Job Description
General Description:
The intern will work closely with engineering and business stakeholders to design, develop, and deploy data- and AI-powered solutions that improve operational efficiency, quality analytics, and decision-making across the organization.
Responsibilities:
- Design, develop, and maintain AI and data-driven applications for manufacturing, quality, and operational analytics
- Work with large-scale datasets stored in SQL Server and cloud data platforms
- Build and optimize machine learning and Generative AI solutions, including RAG (Retrieval-Augmented Generation) systems
- Develop and deploy AI models and AI-powered applications into production environments
- Collaborate on data pipelines, ETL/ELT workflows, and analytics solutions (Databricks preferred)
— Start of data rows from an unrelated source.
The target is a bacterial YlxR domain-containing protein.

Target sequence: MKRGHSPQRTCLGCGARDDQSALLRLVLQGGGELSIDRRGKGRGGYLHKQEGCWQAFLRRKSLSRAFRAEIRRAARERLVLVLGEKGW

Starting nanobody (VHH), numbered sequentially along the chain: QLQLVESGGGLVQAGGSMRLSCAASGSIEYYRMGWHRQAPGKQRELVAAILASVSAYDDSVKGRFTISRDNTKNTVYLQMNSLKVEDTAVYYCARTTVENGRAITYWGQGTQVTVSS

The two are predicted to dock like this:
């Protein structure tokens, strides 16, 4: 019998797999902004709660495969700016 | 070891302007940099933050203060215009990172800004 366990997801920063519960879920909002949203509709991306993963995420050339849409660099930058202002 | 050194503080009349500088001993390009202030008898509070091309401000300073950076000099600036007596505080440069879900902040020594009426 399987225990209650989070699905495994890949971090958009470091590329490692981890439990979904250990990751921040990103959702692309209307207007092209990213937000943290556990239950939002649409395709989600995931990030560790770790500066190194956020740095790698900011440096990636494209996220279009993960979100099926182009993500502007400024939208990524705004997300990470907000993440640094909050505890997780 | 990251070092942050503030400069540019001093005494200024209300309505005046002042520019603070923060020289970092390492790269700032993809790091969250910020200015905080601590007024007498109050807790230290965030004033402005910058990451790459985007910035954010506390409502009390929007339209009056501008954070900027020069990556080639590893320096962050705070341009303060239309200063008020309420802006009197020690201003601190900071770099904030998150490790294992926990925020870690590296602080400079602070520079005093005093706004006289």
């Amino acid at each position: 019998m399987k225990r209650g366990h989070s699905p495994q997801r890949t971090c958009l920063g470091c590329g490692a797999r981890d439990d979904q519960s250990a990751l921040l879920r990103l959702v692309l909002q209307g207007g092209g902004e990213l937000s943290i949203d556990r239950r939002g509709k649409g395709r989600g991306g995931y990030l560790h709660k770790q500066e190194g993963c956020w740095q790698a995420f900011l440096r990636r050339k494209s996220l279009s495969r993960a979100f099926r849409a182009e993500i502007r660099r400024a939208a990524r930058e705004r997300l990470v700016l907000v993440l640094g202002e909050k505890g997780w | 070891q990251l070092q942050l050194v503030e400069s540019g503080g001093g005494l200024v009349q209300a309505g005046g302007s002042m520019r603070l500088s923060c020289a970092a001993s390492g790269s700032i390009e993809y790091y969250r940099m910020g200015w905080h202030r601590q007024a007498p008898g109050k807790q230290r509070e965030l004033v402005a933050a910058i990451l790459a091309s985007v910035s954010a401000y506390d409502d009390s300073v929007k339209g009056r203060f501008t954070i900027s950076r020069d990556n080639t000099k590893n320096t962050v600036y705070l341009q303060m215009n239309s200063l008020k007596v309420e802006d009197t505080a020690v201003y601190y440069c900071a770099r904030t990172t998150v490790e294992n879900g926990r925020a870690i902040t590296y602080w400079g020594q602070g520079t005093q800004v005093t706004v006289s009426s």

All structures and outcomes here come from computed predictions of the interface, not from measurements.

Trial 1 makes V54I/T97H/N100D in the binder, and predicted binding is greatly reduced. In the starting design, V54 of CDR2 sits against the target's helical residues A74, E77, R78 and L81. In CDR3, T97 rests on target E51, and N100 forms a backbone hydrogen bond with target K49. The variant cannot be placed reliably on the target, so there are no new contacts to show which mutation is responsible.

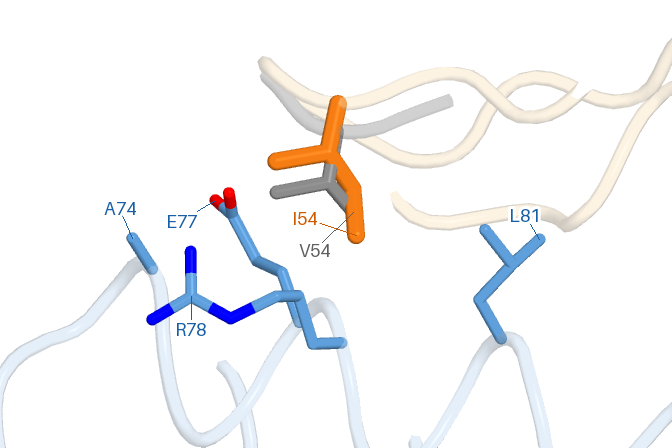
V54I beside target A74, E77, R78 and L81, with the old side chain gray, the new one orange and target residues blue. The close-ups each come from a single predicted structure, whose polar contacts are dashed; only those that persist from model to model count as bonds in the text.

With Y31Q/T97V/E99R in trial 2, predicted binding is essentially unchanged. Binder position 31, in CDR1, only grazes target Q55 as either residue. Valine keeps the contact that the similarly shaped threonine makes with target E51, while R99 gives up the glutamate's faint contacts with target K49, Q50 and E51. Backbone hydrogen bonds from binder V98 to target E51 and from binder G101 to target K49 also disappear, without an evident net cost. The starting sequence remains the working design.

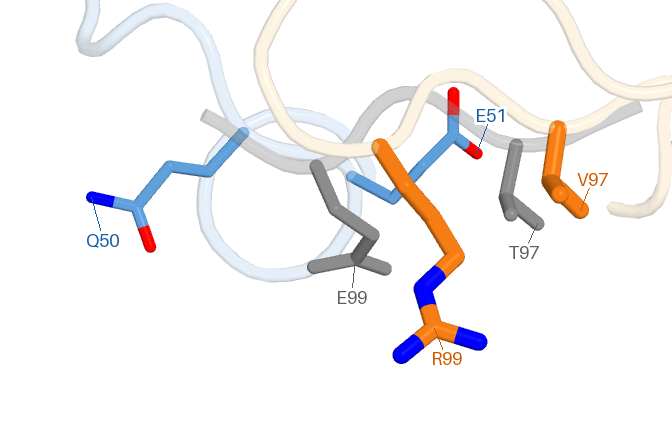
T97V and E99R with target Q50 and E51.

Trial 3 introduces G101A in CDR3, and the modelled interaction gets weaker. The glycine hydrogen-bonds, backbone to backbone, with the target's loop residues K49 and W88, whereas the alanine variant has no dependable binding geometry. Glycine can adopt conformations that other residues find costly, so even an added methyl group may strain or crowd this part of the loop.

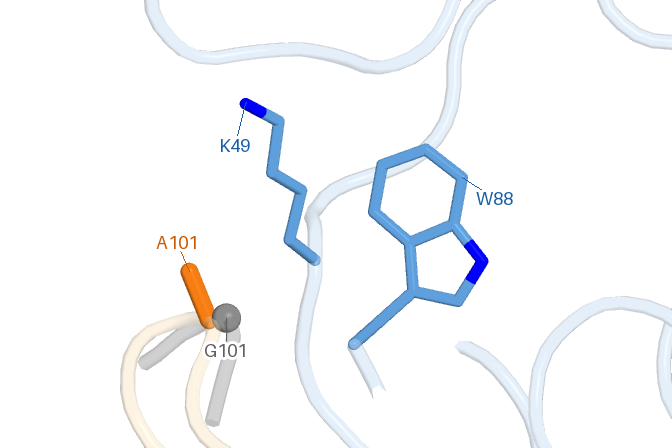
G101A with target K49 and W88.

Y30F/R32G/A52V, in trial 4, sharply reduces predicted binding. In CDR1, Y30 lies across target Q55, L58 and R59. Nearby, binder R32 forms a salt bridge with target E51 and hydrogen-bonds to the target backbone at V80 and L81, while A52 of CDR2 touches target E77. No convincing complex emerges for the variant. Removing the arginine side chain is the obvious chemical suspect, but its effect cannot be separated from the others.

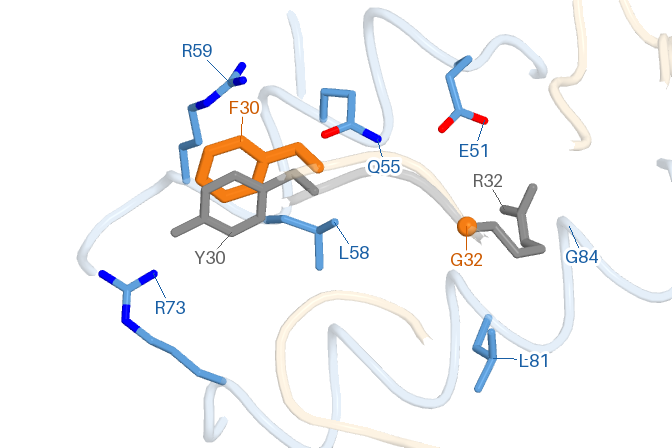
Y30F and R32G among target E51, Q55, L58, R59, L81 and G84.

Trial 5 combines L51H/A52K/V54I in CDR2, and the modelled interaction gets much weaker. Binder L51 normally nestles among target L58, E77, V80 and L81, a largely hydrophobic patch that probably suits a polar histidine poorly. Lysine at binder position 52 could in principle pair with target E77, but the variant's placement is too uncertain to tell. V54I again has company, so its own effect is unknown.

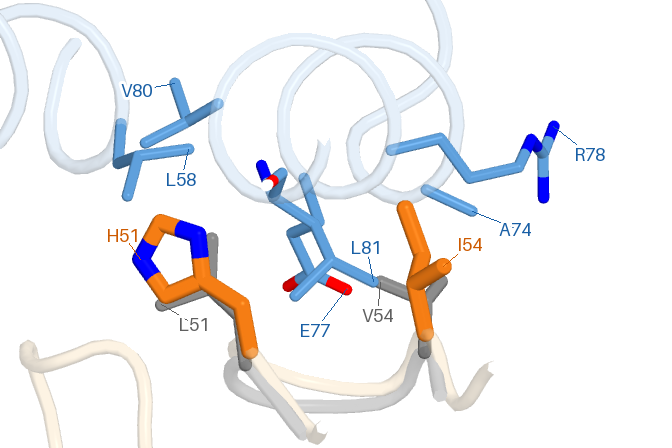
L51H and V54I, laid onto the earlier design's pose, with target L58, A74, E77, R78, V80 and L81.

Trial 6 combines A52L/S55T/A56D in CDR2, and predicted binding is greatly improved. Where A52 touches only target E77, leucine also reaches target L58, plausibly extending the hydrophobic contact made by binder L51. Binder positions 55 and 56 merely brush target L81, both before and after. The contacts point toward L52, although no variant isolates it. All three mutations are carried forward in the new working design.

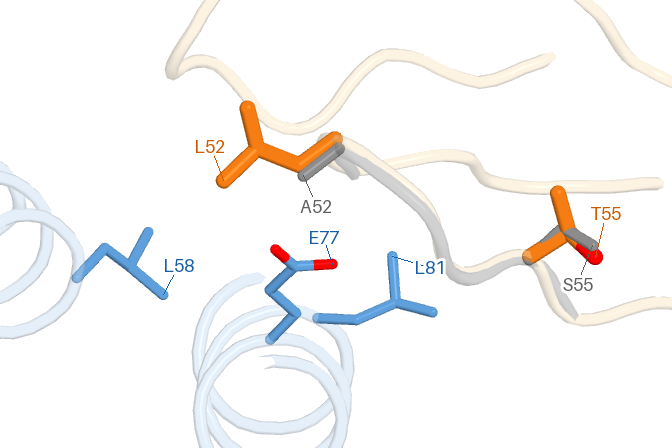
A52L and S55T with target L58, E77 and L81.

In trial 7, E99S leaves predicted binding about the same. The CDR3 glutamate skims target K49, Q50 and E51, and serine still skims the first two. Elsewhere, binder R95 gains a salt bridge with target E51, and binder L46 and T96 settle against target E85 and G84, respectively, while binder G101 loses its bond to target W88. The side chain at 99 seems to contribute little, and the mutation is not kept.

- Contribute innovative ideas to solve complex, real-world manufacturing problems
- Follow Artiflex Code of Behaviors, engineering standards, and best practices
- Participate in code reviews, debugging, testing, and performance optimization
- Communicate clearly with technical and non-technical stakeholders
Required Qualifications
- Prior internship experience or minimum 1 year of relevant work experience
- Currently pursuing or recently completed a Master’s degree in Computer Science, Data Science, Information Technology, or Artificial Intelligence / Machine Learning (preferred)
- Strong programming skills in Python, SQL, and C / C++
- Experience working with large datasets and relational databases (SQL Server preferred)
- Strong understanding of modern AI trends, especially Generative AI
- Proven ability to think critically, solve problems quickly, and work independently
- Excellent communication and collaboration skills
- Familiarity with modern cloud-based data and AI platforms is preferred but not mandatory, such as:
- Lakehouse platforms (Databricks or Snowflake)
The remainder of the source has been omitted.